听到朵颜的痛呼,厄音珠这才赶紧缓了力气。
她左右看看,确定四下无人后,小声偷摸道,“朵颜,先前阿布送来的药,还有多少?”
朵颜被厄音珠突如其来的发问弄得有些懵然,“您不是,就算有了身孕,可君心难测。咱们还是不能放松,要继续固宠吗?
所以,咱们托人从家里弄来的药量一直未曾变过。前几日,除了送去御膳房那边的几盒外,库房里还存了许多。”
厄音珠眉头紧锁,思来想去,总觉得手里的这些药跟烫手山芋似的,惹得她不安心。
她的目光无意间落在了后院那棵开的极其浓郁的栀子花丛上。
夏日里的栀子花洁白芬芳,被暖融温热的微风一扑,更显得芬芳迎面,香气袭人。
“朵颜,去花房找个嘴严的人来,咱们院里的栀子花,要好好培培土了。”
当夜,皇上循例是来了永寿宫。厄音珠依旧打扮的妖娆艳丽,迎接圣驾。
皇上一抬眼,就看到了厄音珠头上那支艳丽华美的凤钗。
嫔妃戴凤钗本也不算什么,皇上只略瞧了瞧,便拉过厄音珠的手,对她腹中的龙胎嘘寒问暖了起来。

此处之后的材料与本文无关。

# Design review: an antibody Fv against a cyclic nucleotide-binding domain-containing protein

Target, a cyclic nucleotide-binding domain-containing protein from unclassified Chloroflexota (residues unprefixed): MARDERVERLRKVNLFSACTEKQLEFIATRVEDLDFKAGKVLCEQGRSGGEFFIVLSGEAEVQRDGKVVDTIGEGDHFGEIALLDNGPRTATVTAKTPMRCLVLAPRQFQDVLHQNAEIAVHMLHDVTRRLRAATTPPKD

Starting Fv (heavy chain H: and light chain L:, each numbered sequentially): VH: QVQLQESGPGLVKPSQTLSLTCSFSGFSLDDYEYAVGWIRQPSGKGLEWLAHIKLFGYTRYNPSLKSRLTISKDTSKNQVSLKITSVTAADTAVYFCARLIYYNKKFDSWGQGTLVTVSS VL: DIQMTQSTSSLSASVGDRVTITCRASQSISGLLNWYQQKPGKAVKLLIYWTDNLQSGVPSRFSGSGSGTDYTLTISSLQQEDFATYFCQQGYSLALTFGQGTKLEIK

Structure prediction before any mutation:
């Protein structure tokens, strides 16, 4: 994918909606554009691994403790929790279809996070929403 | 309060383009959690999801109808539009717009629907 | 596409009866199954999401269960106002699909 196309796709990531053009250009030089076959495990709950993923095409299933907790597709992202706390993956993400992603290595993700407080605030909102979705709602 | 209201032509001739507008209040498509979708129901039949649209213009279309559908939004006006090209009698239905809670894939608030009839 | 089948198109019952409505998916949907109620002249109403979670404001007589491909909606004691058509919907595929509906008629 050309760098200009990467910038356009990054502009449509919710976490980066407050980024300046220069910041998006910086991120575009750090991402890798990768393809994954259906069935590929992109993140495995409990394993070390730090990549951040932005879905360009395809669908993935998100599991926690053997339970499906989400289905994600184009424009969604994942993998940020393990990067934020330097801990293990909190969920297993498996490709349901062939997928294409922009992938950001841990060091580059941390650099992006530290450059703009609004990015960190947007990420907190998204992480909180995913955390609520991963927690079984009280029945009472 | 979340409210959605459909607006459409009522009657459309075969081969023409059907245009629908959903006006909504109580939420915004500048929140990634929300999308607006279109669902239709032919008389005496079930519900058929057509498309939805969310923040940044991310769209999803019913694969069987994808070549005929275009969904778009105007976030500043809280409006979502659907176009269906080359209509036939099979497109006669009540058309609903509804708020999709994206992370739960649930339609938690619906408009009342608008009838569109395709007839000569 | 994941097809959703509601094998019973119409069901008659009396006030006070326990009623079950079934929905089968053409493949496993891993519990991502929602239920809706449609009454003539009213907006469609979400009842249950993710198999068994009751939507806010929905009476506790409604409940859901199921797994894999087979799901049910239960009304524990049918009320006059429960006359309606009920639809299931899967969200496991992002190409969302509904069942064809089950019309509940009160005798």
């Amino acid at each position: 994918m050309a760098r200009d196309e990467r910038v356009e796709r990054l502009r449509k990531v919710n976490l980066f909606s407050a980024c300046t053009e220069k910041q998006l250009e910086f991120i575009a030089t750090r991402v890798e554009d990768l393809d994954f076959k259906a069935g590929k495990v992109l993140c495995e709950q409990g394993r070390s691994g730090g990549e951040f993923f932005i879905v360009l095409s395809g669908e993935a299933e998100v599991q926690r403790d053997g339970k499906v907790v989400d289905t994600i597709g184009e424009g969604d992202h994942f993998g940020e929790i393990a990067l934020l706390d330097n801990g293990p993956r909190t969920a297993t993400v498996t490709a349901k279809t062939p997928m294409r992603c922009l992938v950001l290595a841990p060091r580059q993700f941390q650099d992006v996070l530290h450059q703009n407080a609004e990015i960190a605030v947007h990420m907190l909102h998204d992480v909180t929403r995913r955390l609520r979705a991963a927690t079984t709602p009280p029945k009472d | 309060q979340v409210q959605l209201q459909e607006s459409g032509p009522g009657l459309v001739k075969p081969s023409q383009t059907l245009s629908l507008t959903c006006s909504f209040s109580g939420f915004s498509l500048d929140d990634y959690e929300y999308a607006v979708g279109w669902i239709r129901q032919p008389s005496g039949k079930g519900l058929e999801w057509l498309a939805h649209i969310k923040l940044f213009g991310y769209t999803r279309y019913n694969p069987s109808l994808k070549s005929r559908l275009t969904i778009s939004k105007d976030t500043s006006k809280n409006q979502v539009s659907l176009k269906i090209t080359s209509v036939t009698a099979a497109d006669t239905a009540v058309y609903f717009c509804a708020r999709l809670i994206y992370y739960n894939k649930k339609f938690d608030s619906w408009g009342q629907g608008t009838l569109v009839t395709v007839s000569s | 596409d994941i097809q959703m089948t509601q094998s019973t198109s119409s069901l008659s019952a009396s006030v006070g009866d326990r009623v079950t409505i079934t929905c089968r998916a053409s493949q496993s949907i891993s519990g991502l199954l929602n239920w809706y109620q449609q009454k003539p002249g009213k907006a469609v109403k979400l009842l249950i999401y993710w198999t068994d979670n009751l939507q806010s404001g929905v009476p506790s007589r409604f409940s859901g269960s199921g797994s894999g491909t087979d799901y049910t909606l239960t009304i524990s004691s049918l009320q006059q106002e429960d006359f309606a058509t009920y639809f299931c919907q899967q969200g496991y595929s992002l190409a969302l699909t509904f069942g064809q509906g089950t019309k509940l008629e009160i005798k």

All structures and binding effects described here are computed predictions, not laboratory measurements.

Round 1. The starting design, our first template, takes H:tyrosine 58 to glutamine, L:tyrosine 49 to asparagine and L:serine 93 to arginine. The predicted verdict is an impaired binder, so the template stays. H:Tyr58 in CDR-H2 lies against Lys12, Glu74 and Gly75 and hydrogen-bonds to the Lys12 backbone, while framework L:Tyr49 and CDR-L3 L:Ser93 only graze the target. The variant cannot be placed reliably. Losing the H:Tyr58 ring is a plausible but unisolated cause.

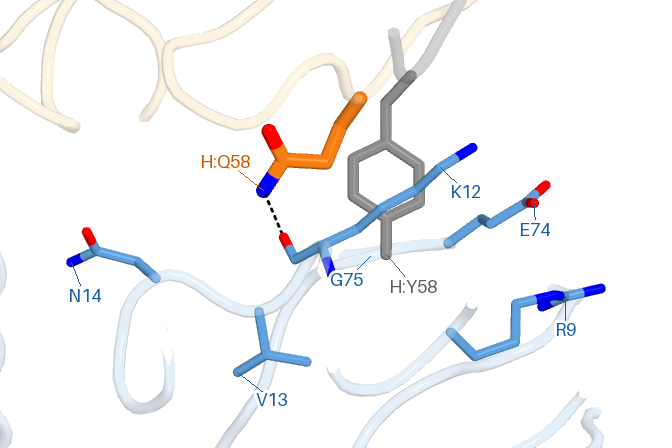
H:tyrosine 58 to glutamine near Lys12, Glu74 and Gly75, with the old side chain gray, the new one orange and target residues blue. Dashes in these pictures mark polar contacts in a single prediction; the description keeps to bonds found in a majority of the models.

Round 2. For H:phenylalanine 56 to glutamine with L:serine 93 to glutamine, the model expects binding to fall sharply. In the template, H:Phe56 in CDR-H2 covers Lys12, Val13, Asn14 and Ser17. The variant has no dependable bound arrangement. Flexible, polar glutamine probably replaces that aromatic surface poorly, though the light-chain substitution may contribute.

红灯帐暖,就在皇上准备更进一步之时,厄音珠竟一反常态的开口推拒了。
皇上最喜欢厄音珠的识趣顺从,如今被她这一举动弄得十分愕然。
厄音珠只生硬的用腹中皇嗣作为借口,打着哈哈试图驱散皇上旖旎的念头。
皇上有些扫兴,不顾厄音珠对同属一宫的瑞常在和白答应的举荐,拂袖起身。
“既然身子不便,你就好好养着。等龙胎落地后,再叫内务府挂起你的绿头牌吧。”
厄音珠听着皇上冷漠的话语,不禁泫然欲泣。
她以为,从前她与皇上有着那样多欢乐而亲密的时光,纵然只是肉体上的和睦,可皇上也当是有几分真心对她的。
可如今,不过是一次的拒绝,竟能让皇上直接将自己的绿头牌都撤走。